Source data
══════════════════════════════

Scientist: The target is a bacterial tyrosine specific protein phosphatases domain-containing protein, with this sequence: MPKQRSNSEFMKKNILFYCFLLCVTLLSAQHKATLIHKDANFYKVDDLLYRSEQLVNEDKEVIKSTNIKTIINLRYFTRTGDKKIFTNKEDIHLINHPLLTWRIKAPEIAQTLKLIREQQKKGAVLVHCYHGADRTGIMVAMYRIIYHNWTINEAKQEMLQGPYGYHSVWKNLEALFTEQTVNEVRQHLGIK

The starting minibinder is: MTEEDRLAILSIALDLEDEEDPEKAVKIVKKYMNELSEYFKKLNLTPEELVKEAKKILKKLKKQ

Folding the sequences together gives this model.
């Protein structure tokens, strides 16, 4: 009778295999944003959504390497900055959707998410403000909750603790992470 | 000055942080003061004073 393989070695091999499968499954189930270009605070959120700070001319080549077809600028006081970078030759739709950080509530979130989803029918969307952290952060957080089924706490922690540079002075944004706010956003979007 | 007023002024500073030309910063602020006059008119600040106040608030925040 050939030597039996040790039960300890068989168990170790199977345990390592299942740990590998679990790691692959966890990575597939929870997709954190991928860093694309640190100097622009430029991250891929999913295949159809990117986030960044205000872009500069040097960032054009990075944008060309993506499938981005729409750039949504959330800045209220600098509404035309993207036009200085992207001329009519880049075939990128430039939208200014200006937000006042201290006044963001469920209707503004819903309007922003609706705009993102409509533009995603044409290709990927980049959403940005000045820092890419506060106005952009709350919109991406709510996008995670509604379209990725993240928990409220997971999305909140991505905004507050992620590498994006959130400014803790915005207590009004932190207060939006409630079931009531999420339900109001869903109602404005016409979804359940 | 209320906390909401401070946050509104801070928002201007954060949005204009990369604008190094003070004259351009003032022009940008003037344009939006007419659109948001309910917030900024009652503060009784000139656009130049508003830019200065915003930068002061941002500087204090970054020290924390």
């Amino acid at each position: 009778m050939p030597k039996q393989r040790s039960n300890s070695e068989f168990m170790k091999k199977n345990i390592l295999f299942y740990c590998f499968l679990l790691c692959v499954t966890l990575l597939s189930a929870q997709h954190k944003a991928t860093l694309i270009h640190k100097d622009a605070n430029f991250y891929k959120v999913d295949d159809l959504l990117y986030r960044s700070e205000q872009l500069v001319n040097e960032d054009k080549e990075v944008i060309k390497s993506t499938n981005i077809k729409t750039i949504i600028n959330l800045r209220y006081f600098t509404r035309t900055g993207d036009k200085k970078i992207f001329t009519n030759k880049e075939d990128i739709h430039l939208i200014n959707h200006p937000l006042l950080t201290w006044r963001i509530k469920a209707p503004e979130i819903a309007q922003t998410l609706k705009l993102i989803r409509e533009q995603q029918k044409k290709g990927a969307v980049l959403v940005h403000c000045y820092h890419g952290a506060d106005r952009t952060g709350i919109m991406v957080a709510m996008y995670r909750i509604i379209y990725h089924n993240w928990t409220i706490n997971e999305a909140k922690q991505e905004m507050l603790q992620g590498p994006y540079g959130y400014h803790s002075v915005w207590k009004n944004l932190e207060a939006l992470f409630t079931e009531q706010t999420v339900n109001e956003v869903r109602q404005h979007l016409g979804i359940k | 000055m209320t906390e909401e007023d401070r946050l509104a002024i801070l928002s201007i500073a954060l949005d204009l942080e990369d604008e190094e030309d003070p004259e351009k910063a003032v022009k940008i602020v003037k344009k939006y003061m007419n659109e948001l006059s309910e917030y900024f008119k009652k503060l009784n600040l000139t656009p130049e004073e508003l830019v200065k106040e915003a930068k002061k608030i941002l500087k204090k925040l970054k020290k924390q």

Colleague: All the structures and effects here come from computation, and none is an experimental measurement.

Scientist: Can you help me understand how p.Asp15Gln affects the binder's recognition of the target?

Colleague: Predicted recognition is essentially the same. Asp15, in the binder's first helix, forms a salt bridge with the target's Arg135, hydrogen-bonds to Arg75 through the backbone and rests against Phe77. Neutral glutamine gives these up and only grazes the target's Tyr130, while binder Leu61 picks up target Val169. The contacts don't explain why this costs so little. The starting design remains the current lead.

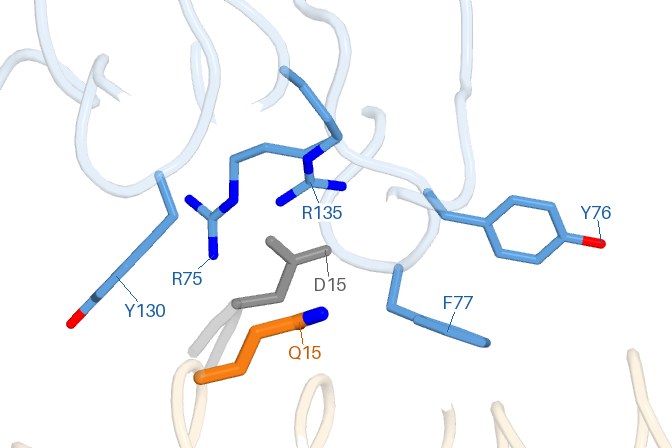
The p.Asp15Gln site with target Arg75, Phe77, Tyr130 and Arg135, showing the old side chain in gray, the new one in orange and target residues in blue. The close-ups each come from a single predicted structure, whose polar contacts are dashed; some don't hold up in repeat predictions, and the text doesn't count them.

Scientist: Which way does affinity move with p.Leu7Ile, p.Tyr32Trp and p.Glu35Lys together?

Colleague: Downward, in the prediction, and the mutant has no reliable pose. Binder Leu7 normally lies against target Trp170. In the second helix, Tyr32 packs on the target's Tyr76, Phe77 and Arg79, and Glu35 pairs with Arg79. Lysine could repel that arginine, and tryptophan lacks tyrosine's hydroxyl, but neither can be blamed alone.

══════════════════════════════

> **Exercise details**:
Once the line containing "Folding the sequences" has been written out, please stop; every line before it, back to the first line of the records above, should be given exactly.

> **Solution**:
Scientist: The target is a bacterial tyrosine specific protein phosphatases domain-containing protein, with this sequence: MPKQRSNSEFMKKNILFYCFLLCVTLLSAQHKATLIHKDANFYKVDDLLYRSEQLVNEDKEVIKSTNIKTIINLRYFTRTGDKKIFTNKEDIHLINHPLLTWRIKAPEIAQTLKLIREQQKKGAVLVHCYHGADRTGIMVAMYRIIYHNWTINEAKQEMLQGPYGYHSVWKNLEALFTEQTVNEVRQHLGIK

The starting minibinder is: MTEEDRLAILSIALDLEDEEDPEKAVKIVKKYMNELSEYFKKLNLTPEELVKEAKKILKKLKKQ

Folding the sequences together gives this model.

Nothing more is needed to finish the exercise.